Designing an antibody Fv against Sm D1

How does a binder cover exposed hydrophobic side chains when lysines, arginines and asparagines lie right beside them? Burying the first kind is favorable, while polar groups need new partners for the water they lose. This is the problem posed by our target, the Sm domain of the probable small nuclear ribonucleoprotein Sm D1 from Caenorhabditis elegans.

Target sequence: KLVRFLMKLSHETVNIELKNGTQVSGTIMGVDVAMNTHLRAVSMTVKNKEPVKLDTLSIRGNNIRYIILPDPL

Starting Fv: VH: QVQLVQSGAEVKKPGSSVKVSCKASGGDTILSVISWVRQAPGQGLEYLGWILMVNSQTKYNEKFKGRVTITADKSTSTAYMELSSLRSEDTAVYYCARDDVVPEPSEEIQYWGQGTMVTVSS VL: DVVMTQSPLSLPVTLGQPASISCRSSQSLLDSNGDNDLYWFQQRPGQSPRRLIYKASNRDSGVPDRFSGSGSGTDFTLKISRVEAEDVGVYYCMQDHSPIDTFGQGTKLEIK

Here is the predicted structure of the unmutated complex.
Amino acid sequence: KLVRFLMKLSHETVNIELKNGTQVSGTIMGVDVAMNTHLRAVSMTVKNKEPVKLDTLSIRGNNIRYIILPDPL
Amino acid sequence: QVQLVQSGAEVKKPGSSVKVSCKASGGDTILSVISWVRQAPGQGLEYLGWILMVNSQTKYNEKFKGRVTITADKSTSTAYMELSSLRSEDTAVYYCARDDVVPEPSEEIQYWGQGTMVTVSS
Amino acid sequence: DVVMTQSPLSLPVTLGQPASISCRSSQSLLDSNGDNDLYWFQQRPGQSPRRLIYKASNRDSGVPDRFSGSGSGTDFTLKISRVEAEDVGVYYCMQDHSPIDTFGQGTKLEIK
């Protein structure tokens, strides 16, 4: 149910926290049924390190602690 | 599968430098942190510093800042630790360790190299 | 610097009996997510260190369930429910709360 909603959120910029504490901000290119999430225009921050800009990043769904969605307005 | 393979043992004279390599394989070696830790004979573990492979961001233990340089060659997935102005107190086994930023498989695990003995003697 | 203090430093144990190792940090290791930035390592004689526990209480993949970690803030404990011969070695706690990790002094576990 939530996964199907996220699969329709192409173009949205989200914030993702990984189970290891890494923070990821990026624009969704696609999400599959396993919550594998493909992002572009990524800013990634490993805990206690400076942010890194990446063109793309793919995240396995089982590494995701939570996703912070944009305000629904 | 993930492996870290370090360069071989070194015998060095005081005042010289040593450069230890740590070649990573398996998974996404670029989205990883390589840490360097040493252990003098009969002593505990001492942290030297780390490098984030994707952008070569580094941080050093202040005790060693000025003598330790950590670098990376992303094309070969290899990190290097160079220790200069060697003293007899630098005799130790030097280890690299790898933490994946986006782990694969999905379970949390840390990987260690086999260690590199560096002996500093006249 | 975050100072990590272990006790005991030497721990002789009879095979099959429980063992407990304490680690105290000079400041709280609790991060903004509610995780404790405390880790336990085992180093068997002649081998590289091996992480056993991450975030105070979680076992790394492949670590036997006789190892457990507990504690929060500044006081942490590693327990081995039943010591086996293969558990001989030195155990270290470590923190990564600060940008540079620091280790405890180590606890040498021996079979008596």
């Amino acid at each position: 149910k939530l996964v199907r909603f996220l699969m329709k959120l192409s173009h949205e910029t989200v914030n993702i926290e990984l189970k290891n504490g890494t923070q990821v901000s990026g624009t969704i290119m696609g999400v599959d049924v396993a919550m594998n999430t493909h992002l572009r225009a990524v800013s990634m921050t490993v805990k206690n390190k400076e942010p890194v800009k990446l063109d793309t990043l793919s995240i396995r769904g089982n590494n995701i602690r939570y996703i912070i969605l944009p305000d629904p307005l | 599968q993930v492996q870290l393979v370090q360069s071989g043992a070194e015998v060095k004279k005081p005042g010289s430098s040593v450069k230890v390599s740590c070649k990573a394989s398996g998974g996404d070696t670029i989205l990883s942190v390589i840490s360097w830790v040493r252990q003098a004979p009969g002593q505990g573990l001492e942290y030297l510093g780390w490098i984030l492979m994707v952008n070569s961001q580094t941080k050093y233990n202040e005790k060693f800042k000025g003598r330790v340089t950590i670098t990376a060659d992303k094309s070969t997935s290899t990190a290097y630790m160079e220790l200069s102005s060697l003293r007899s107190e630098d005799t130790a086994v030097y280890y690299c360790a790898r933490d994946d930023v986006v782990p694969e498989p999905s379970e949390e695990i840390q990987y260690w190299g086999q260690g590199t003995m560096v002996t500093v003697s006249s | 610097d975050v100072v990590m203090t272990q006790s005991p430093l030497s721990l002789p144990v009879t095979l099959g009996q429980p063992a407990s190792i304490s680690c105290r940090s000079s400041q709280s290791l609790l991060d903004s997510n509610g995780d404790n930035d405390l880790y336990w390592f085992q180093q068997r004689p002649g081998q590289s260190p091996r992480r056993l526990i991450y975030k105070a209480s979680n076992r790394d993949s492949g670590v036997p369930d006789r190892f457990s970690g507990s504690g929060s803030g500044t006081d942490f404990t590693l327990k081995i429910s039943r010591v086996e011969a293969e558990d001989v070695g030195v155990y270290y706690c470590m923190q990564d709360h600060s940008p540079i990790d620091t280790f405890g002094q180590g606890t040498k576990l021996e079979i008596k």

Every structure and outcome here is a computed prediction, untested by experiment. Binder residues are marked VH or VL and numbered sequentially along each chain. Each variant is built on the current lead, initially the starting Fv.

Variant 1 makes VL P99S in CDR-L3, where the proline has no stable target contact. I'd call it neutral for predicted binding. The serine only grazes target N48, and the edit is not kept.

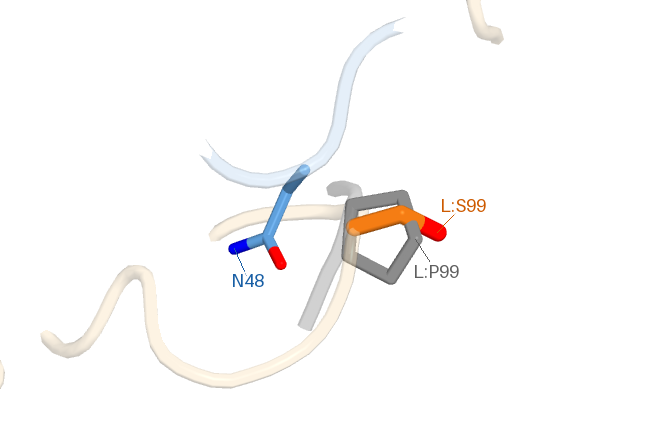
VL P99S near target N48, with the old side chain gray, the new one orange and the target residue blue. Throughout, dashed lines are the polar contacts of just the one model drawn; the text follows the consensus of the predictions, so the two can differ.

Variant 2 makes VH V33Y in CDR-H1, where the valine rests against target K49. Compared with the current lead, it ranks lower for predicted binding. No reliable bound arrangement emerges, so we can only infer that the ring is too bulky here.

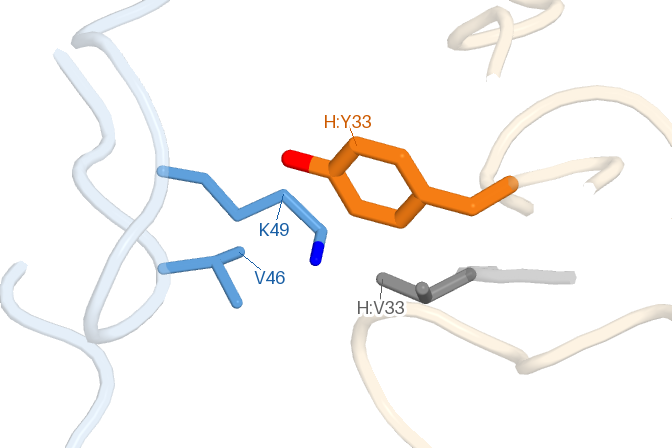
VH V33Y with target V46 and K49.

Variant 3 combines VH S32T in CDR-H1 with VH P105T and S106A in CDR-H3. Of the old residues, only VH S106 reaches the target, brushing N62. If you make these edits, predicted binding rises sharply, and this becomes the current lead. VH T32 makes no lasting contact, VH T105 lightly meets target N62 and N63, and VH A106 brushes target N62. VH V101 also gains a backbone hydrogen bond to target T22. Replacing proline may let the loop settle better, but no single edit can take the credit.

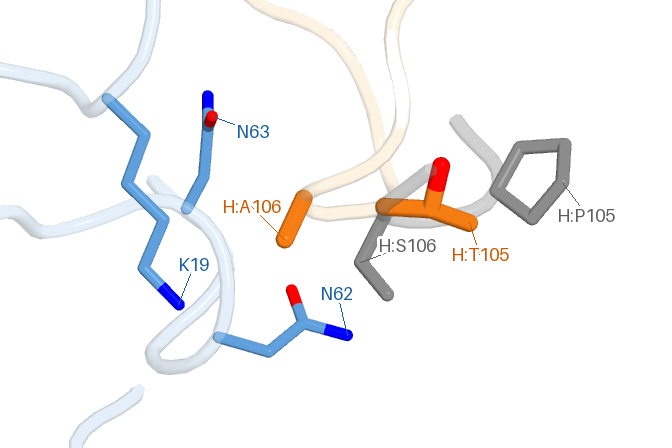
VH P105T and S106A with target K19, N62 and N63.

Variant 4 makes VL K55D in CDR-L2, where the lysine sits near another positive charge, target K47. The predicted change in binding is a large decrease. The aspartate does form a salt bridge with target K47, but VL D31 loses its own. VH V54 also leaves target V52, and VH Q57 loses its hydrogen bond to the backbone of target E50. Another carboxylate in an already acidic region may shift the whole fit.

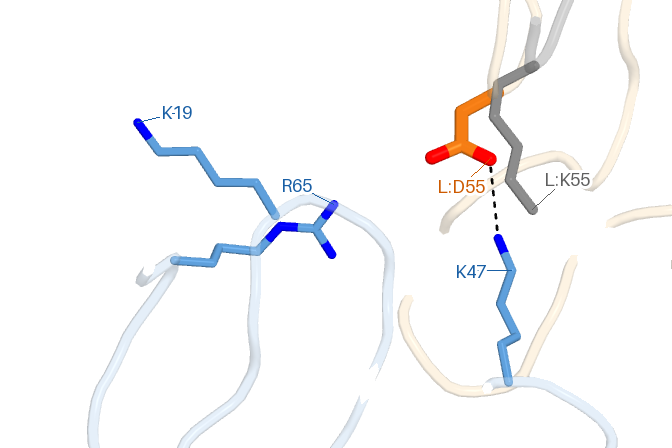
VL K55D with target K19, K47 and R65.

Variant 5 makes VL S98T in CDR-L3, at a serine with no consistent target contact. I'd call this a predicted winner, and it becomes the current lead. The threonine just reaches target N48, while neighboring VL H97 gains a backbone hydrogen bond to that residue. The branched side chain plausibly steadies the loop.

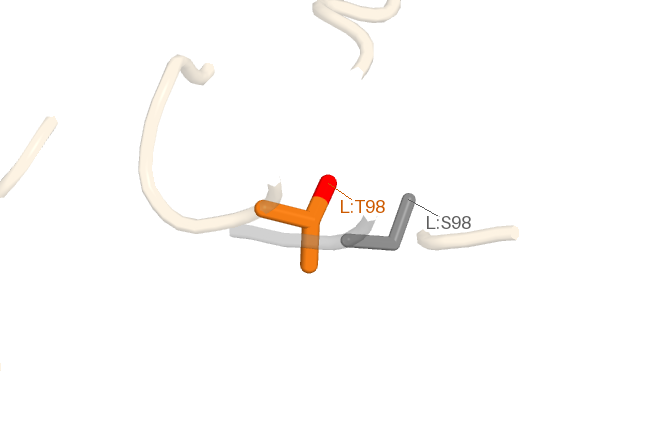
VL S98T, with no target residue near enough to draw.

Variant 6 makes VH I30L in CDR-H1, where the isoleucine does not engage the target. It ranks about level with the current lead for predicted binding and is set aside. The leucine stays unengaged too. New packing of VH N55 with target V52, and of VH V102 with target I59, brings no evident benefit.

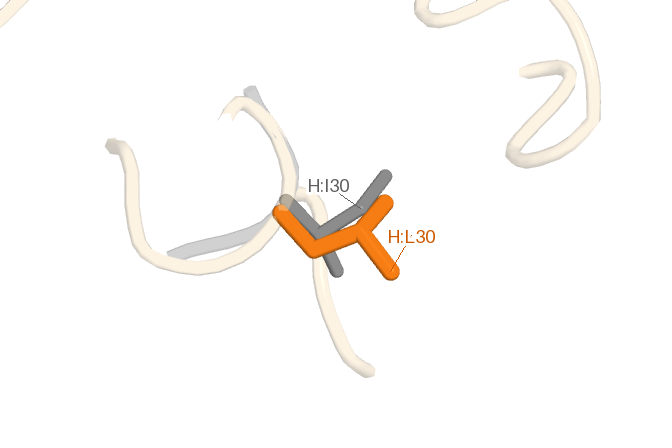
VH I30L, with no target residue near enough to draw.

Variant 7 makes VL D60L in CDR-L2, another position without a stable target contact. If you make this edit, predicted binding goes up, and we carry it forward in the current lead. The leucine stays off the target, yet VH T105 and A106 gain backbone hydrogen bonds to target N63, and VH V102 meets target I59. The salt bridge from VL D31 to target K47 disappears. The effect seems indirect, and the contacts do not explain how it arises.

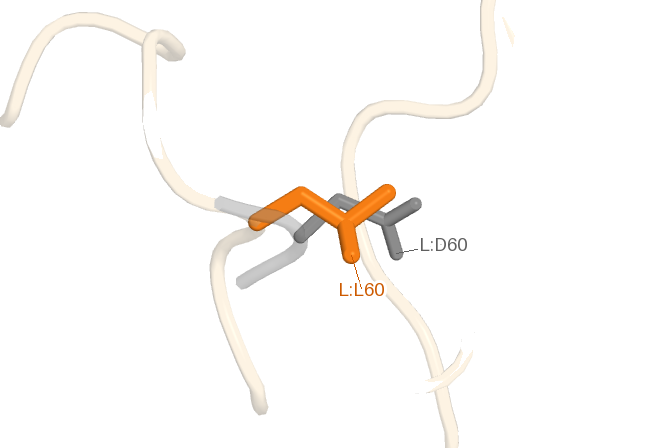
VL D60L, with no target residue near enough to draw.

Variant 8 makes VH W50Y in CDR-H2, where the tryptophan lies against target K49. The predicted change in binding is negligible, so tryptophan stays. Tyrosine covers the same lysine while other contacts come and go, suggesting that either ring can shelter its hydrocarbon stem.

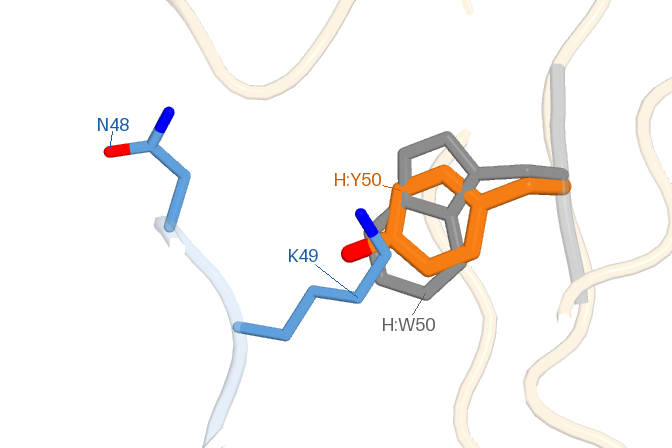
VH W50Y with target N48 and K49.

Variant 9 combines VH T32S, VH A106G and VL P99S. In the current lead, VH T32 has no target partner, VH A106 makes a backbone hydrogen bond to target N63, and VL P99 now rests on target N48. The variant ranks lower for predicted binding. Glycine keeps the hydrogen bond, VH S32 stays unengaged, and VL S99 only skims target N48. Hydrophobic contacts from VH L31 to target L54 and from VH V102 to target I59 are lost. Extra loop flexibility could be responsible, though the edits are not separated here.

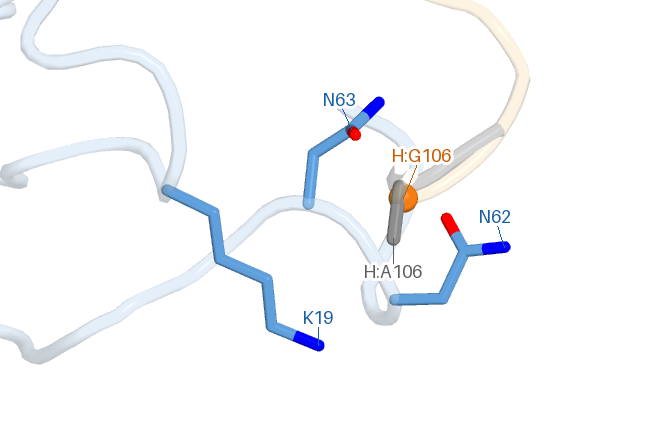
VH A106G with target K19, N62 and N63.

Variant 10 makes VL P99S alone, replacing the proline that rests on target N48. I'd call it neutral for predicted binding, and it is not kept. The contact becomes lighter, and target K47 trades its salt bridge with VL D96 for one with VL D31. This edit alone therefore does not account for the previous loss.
^^^^^^^^
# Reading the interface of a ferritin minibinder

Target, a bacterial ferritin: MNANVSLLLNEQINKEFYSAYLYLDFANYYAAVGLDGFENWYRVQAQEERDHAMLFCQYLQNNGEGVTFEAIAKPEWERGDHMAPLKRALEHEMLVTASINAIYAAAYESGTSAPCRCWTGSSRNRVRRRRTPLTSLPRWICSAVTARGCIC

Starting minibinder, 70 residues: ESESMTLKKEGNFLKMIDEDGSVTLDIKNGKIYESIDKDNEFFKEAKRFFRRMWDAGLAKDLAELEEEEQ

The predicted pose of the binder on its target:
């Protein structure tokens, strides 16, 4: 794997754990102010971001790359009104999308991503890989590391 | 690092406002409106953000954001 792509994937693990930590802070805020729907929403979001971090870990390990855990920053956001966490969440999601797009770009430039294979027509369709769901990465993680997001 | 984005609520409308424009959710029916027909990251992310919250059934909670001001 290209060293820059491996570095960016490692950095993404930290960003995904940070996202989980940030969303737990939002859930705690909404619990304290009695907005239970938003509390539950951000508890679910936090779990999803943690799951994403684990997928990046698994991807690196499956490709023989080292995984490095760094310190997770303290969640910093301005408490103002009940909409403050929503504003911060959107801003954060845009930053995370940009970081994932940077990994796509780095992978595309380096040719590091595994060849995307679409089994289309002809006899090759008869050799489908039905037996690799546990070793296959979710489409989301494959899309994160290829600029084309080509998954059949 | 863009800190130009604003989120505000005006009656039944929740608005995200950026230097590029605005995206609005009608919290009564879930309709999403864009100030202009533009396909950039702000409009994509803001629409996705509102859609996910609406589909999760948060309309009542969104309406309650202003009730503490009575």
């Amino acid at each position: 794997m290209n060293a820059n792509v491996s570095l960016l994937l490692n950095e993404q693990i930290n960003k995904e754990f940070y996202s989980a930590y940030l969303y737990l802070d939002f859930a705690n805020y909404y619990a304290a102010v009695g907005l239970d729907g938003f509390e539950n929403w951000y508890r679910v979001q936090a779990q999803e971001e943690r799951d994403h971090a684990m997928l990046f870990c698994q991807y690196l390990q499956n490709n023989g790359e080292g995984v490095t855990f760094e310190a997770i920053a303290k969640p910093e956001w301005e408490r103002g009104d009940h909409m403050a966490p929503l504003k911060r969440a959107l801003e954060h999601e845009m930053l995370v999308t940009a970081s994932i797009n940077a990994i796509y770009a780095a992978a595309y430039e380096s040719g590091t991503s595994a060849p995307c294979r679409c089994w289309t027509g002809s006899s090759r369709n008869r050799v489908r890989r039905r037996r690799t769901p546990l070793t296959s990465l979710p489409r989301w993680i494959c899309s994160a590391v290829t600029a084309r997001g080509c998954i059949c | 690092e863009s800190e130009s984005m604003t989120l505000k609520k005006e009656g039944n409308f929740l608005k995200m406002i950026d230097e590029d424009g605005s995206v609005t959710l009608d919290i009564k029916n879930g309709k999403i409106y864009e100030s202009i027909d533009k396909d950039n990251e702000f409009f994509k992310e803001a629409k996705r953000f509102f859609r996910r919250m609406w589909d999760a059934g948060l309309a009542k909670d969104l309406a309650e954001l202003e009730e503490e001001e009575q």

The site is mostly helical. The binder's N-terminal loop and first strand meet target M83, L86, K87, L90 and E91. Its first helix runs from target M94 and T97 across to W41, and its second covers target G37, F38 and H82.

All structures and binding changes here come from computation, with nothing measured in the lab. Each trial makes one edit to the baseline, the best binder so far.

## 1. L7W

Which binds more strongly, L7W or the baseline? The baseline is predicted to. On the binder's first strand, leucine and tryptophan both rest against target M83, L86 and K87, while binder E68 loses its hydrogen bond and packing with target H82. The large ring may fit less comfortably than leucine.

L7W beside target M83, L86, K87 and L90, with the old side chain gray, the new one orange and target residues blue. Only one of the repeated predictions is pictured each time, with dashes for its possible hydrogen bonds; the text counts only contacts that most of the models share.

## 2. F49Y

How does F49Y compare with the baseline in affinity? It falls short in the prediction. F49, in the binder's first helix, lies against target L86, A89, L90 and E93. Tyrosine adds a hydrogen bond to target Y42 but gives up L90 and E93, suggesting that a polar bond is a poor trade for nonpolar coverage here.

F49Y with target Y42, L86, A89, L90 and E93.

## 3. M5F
^^^^^^^^
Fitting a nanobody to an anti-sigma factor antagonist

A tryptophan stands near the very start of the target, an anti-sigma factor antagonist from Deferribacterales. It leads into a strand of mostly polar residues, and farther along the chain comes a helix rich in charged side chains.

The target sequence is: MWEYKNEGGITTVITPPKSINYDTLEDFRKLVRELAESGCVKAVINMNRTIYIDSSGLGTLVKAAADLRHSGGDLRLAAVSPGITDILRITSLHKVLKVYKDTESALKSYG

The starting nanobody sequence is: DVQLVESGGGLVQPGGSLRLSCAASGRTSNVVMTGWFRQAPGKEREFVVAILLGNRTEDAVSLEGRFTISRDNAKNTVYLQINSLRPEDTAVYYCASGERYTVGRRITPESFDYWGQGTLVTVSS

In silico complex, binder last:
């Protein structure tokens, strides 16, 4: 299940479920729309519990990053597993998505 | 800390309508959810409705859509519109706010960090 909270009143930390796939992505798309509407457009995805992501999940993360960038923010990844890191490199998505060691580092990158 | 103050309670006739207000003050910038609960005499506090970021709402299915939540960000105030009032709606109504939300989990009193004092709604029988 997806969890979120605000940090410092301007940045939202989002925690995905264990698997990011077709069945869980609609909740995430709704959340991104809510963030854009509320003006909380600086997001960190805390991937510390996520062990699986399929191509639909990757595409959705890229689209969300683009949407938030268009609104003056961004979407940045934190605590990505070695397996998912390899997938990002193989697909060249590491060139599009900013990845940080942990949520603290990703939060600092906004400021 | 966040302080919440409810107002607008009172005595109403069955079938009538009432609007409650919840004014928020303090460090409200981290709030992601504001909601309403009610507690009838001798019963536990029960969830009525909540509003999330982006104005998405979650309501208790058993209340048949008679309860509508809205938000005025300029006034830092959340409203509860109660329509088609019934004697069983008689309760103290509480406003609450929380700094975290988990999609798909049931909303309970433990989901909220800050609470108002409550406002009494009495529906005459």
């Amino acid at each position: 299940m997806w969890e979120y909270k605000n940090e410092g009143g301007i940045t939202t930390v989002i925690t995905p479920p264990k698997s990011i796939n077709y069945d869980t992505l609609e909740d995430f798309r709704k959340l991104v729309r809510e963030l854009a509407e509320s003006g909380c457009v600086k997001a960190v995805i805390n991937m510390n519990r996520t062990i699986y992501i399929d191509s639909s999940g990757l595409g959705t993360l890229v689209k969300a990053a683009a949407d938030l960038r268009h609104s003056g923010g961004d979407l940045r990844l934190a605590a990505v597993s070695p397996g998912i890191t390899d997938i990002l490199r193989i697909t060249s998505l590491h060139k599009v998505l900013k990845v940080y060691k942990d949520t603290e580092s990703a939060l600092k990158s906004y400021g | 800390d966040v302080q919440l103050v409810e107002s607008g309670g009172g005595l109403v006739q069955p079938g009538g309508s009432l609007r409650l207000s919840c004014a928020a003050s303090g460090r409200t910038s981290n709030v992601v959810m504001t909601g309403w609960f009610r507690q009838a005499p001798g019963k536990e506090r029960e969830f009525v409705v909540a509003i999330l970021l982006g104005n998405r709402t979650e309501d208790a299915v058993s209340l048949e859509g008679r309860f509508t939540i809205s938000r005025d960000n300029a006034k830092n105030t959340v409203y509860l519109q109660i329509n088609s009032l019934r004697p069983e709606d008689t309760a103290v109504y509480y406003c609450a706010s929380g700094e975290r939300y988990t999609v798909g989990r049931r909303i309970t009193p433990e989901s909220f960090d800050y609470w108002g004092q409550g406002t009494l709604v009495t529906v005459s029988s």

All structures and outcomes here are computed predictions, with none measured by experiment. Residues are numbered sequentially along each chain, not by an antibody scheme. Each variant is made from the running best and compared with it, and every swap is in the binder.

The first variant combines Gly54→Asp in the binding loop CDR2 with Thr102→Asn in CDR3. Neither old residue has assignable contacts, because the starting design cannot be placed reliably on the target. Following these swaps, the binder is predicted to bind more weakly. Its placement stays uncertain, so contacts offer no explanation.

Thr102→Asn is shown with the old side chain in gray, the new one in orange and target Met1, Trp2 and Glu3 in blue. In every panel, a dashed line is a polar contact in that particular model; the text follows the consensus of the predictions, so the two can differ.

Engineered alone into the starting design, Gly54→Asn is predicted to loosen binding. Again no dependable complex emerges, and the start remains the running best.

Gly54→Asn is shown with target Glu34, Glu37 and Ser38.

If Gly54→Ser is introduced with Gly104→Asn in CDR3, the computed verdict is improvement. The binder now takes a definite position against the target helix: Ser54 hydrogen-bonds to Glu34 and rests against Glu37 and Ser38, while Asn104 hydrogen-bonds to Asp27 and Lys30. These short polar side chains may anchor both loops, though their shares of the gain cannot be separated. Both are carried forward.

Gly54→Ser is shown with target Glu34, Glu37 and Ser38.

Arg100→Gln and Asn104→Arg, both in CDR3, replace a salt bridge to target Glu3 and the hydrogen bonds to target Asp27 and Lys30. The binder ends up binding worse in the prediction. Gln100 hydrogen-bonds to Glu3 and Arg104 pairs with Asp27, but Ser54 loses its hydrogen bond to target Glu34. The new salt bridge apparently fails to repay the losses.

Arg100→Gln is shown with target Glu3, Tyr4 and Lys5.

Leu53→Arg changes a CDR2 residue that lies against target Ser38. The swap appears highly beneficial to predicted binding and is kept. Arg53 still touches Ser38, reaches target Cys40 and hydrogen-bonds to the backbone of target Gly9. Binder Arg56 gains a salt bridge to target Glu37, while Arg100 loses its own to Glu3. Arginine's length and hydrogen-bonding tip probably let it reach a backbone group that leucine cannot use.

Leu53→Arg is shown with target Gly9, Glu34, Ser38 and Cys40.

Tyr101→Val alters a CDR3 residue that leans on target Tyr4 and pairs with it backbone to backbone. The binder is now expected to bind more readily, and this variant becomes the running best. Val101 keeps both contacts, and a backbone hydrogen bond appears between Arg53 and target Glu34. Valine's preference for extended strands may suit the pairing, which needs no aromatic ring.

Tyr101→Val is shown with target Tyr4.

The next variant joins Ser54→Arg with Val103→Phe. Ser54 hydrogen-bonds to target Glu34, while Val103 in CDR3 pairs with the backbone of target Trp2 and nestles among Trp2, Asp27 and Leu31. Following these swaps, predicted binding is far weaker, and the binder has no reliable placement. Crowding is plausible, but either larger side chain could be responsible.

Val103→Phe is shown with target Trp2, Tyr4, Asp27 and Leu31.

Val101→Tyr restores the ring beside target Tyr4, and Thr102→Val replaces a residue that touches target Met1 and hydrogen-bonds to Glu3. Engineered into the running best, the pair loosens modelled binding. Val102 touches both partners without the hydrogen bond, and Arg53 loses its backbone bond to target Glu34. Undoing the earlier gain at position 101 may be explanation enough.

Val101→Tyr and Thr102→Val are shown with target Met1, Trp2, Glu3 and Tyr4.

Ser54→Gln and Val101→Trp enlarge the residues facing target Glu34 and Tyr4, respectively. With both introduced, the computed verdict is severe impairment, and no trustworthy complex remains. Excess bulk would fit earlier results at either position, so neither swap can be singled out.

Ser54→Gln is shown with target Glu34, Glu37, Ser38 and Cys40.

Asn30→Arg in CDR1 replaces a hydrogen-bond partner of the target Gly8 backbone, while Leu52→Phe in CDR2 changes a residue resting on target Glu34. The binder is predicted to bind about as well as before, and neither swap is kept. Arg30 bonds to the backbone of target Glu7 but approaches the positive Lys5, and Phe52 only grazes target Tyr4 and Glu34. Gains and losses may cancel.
^^^^^^^^
_TASK DETAILS_. Pick out every line above that contains the word "ferritin" and copy it.

_TASK RESULT_.
# Reading the interface of a ferritin minibinder
Target, a bacterial ferritin: MNANVSLLLNEQINKEFYSAYLYLDFANYYAAVGLDGFENWYRVQAQEERDHAMLFCQYLQNNGEGVTFEAIAKPEWERGDHMAPLKRALEHEMLVTASINAIYAAAYESGTSAPCRCWTGSSRNRVRRRRTPLTSLPRWICSAVTARGCIC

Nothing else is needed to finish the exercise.